Joint academic/NHS appointments are strongly encouraged but NHS time provision overall must be sufficient to cover the clinical workload of two whole-time equivalents. Most immunologists (irrespective of whether they are partly or wholly academic/university funded) are actively involved in ethical committee-approved research projects, often collaborating with other specialties where immunopathology is common (eg renal medicine, rheumatology, dermatology, neurology, infectious diseases).

The local immunology diagnostic laboratory is also often a focus for research and is clinically directed by consultants in immunology. It receives and (with consent) stores precious patient samples for diagnosis and disease monitoring. The laboratory skills and equipment often help form the basis of audit and research collaborations. The majority of consultant immunologists have research experience, sometimes from prior to applying for STG3 specialty clinical training. Completion of an MD or PhD degree in immunology is encouraged.
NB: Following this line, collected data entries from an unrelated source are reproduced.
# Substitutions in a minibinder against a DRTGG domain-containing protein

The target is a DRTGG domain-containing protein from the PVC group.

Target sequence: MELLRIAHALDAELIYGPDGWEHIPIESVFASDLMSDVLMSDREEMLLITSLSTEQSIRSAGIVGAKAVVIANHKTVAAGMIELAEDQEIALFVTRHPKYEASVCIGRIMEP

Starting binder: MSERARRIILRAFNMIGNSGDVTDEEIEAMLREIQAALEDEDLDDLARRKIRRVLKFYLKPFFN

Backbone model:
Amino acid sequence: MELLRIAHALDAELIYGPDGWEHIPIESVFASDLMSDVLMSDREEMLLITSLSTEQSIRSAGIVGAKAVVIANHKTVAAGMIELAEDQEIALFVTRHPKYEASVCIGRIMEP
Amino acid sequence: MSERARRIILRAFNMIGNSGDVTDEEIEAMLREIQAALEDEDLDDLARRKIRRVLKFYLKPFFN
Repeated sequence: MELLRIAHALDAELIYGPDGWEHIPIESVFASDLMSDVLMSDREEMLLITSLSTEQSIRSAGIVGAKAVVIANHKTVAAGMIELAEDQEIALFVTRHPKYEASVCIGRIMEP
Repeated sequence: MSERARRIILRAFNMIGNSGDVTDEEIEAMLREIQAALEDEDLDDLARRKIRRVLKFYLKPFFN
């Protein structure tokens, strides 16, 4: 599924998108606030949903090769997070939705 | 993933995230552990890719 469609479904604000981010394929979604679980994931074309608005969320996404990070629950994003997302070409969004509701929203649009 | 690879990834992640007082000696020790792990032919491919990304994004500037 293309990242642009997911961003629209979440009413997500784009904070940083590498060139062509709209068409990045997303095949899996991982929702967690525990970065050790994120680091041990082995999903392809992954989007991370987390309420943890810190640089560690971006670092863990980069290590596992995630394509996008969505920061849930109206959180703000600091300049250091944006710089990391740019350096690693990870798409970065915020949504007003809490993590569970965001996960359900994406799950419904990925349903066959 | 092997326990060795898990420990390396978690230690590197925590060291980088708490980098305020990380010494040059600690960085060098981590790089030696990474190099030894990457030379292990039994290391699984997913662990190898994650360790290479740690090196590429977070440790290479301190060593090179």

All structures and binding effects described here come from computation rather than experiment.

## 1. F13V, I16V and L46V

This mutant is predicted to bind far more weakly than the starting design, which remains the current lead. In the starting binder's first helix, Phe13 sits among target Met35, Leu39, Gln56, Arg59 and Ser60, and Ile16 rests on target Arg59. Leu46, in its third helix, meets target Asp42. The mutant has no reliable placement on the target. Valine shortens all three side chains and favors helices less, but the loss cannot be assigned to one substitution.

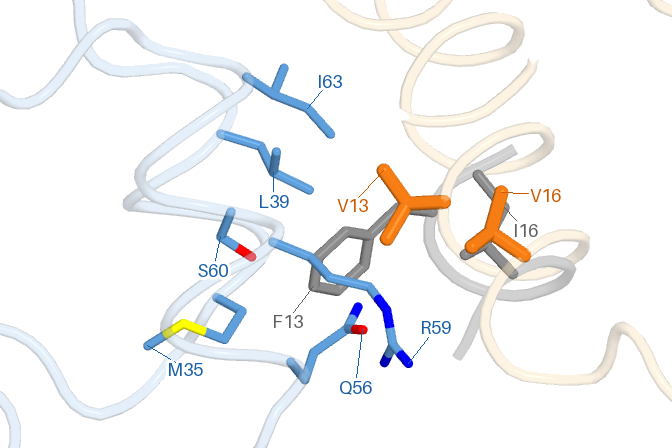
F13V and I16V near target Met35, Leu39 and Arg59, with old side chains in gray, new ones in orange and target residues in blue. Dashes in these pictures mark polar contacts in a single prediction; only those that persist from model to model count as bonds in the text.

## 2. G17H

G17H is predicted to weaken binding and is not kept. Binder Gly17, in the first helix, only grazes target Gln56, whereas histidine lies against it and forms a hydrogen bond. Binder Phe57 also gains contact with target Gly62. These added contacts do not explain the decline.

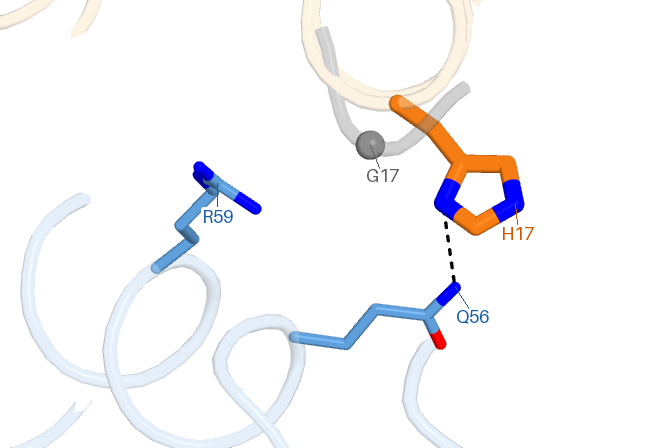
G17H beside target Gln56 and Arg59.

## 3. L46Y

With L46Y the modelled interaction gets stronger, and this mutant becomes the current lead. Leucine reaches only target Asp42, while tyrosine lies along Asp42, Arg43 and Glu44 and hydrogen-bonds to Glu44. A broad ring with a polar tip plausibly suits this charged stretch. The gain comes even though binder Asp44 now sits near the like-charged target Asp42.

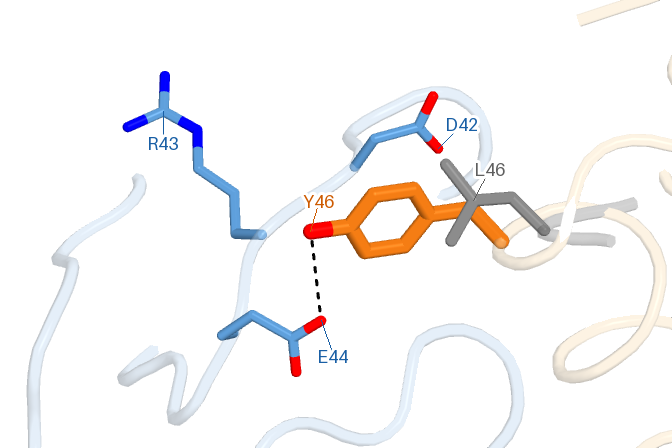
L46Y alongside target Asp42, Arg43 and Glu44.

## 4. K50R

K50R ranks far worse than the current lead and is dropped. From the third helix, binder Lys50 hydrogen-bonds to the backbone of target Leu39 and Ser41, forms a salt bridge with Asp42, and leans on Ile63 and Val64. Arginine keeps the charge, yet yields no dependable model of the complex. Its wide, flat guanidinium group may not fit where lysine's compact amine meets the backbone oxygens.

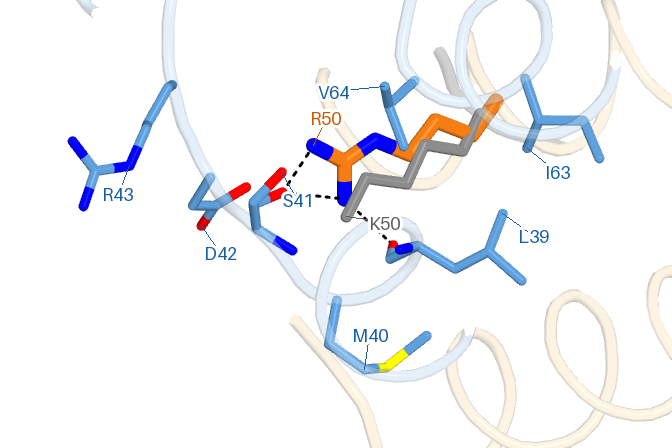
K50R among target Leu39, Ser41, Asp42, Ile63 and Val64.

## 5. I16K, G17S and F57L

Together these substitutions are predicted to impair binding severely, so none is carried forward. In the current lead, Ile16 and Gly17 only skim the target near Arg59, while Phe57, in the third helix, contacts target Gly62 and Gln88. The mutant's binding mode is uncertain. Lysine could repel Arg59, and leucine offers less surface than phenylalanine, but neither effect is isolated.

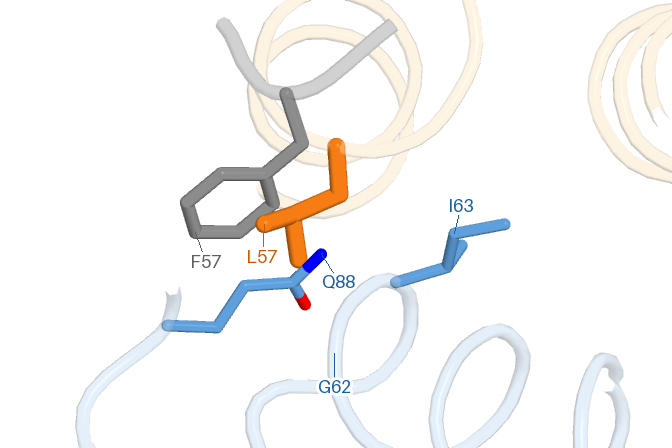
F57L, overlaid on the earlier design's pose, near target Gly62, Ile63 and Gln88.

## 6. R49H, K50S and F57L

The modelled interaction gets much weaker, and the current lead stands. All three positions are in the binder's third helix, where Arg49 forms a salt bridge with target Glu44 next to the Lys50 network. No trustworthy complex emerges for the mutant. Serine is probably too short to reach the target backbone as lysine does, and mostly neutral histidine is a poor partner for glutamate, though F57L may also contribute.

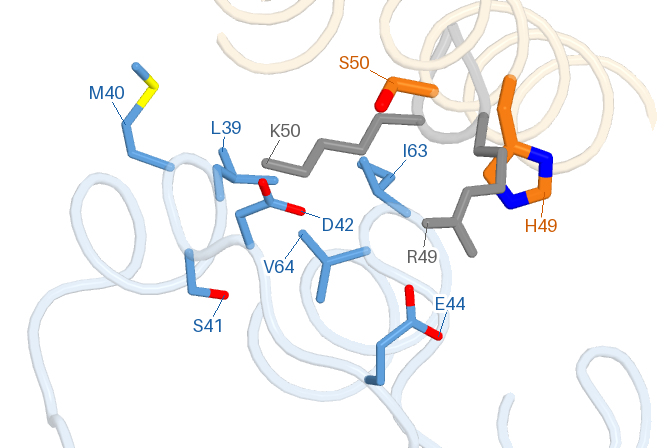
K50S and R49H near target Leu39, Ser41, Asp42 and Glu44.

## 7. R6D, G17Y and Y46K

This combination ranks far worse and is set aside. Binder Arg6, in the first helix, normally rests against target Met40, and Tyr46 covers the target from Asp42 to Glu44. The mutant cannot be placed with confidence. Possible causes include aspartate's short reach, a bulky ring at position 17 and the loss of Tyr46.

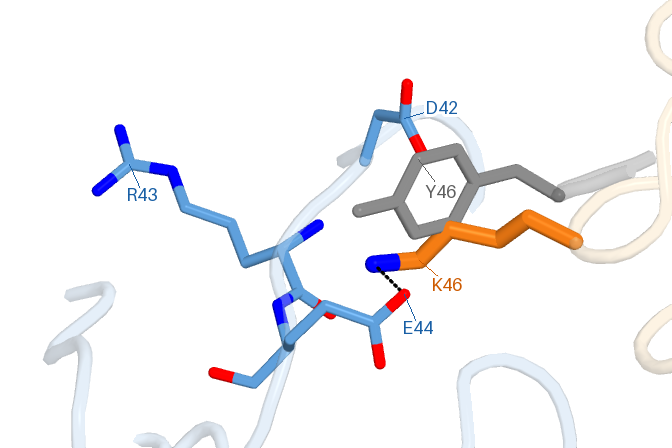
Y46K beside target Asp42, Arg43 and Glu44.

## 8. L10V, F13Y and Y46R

There is a close relationship between research and subspecialty expertise.  Non-academic immunologists also participate in research in a variety of ways, including:

  • contributing to national and international databases
  • studying families with rare or novel diseases in the UK 100,000 genome project
  • directing opportunities provided by the diagnostic immunology laboratories, eg the ESID registry (European Society for Immunodeficiencies), which lists detailed genetic diagnostic information and clinical features of rare immunodeficiencies.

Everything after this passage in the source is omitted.